Layer Three: Layered Authentication
There are four authentication layers, each protecting a different access level:
- Devise (email + password): For admin and dashboard access
- Cashier PIN: For POS access at the operational level
- 2FA (TOTP): Optional but can be enforced per tenant — for extra security
- API Bearer Token: For integrations — each token is tied to a single tenant
Each layer is designed for its specific usage context. Admins use strong passwords. Cashiers use fast PINs. APIs use tokens that can be revoked at any time.
Layer Four: Audit Trail
Every sensitive data change — menu updates, transaction voids, price changes — is recorded in an audit log. The log captures who made the change, when, and what changed. These audit logs are also tenant-scoped — business A's logs cannot be viewed by business B.
What We Don't Do
We can't see your cashier PINs. PINs are hashed with bcrypt. Even our developers can't read them from the database.

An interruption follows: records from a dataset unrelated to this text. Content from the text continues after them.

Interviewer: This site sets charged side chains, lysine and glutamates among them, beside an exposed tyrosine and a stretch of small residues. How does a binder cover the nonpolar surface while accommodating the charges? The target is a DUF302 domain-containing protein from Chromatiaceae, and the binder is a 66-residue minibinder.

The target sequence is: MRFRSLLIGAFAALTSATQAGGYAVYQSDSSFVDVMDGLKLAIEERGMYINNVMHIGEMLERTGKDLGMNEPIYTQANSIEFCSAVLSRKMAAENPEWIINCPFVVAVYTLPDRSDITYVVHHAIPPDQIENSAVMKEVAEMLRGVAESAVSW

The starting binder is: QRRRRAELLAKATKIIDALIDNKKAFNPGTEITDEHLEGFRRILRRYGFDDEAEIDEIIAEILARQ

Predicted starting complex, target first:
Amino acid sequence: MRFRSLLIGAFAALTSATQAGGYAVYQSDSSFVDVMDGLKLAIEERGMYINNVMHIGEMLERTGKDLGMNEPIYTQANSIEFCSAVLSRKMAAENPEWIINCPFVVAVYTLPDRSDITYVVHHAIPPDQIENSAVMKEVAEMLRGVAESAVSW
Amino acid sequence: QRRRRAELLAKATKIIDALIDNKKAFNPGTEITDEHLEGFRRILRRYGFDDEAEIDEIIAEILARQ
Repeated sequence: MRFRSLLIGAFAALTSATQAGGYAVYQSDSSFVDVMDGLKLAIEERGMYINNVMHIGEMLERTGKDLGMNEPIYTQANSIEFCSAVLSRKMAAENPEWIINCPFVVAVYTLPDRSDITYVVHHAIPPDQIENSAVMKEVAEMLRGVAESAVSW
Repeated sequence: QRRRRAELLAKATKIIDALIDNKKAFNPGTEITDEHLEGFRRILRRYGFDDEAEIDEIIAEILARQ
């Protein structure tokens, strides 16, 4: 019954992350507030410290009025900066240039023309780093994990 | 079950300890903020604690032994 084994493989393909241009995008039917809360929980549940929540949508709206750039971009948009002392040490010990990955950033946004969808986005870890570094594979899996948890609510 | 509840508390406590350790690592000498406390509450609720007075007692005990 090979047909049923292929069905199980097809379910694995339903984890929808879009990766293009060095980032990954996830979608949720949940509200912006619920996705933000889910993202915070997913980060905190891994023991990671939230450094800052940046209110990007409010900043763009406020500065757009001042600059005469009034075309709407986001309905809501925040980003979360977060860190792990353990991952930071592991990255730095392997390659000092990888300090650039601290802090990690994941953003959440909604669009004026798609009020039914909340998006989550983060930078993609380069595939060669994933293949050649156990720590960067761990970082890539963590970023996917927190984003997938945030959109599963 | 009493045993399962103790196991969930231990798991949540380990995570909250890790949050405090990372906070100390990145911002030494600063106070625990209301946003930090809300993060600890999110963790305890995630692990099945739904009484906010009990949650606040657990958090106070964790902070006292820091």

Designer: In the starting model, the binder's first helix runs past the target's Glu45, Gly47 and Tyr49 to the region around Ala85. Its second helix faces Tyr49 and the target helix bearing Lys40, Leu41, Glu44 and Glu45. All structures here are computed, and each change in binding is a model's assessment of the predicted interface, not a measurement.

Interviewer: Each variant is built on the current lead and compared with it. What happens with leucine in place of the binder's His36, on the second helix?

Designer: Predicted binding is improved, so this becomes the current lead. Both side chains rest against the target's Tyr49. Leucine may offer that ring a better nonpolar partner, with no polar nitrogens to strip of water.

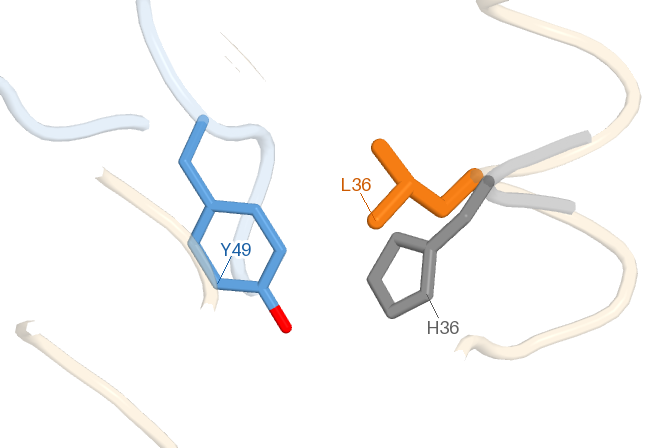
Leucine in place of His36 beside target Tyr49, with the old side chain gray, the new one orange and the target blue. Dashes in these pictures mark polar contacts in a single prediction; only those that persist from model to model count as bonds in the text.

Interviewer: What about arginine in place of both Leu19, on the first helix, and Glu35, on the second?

We don't access your business data without reason. Access to tenant data only happens for legitimate debugging — and even that is logged.
We don't share data between tenants. There's no "industry benchmarking" feature that uses other tenants' data. Your data belongs to you.
Why This Matters to You
As a business owner, your sales data is sensitive. Menu prices, sales volume, margins — this is information your competitors shouldn't have. In a multi-tenant system, the guarantee that this data is isolated isn't a nice-to-have — it's fundamental.
We built this security not as a marketable feature — but as a non-negotiable foundation. Because user trust is the basis of everything.